- RECORDS PROVIDED
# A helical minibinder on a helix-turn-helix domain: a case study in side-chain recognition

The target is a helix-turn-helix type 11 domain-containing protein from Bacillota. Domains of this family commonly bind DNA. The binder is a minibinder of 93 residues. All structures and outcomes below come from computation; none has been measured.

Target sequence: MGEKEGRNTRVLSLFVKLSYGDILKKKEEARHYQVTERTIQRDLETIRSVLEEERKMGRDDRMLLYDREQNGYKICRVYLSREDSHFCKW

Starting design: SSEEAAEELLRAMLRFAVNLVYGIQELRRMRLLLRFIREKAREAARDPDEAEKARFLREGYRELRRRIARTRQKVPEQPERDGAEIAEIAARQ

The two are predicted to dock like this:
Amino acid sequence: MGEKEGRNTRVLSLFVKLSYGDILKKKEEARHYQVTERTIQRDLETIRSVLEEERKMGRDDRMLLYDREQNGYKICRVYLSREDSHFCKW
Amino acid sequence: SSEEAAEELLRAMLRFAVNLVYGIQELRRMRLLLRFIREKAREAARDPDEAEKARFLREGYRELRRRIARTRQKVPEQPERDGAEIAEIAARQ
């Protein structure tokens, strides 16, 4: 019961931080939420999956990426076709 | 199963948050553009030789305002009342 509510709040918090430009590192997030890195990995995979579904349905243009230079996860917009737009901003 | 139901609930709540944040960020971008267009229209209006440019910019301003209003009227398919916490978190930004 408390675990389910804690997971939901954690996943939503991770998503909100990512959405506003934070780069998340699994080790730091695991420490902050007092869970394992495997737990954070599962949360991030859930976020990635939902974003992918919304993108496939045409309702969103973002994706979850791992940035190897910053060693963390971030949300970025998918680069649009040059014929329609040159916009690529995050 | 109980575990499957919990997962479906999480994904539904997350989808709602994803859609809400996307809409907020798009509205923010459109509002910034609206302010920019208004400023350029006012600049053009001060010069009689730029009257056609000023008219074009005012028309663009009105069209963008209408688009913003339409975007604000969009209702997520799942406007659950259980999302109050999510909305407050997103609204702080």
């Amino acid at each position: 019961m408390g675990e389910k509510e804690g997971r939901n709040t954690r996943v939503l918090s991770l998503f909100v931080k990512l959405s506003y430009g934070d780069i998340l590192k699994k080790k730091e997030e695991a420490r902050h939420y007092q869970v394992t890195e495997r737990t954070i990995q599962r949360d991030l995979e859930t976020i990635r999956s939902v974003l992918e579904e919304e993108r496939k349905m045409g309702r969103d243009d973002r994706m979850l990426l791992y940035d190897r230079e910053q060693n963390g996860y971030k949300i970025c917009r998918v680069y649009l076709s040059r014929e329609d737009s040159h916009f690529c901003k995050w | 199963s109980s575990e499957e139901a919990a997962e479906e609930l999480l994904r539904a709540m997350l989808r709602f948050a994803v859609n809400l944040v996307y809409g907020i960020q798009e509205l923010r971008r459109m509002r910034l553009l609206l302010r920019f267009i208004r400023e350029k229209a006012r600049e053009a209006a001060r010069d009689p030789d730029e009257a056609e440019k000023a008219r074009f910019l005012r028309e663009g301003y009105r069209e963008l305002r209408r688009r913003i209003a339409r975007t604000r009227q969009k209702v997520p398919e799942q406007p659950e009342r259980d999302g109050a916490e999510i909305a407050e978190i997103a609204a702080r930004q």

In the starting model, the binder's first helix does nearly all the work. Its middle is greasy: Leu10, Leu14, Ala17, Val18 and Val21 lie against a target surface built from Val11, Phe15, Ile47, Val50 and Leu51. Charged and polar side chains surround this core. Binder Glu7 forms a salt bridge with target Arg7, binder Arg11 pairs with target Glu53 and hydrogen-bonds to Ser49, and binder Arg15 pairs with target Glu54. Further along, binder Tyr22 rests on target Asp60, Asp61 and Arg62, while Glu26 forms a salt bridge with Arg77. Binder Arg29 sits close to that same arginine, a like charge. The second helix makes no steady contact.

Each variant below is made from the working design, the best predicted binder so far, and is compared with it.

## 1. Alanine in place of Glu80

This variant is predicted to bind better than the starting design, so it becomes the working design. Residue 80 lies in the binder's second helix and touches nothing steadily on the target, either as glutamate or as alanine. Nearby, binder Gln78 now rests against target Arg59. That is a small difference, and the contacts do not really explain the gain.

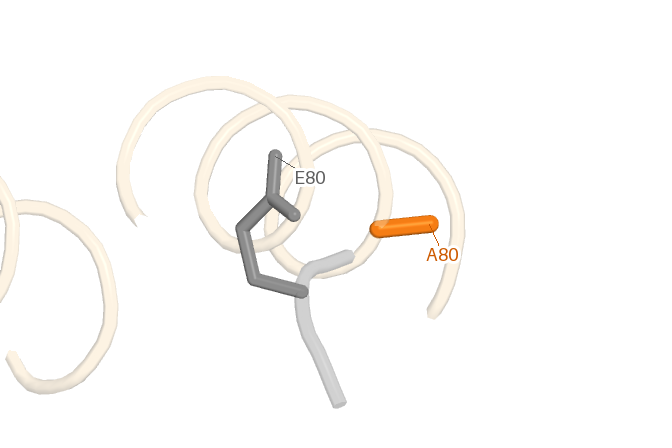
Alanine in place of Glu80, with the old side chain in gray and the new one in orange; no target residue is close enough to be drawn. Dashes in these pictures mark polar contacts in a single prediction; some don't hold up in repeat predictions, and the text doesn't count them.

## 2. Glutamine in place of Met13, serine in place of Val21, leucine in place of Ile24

- WORK REQUEST
For each line of the entries that holds the word "below", pull that line out.

- EXERCISE ANSWER
The target is a helix-turn-helix type 11 domain-containing protein from Bacillota. Domains of this family commonly bind DNA. The binder is a minibinder of 93 residues. All structures and outcomes below come from computation; none has been measured.
Each variant below is made from the working design, the best predicted binder so far, and is compared with it.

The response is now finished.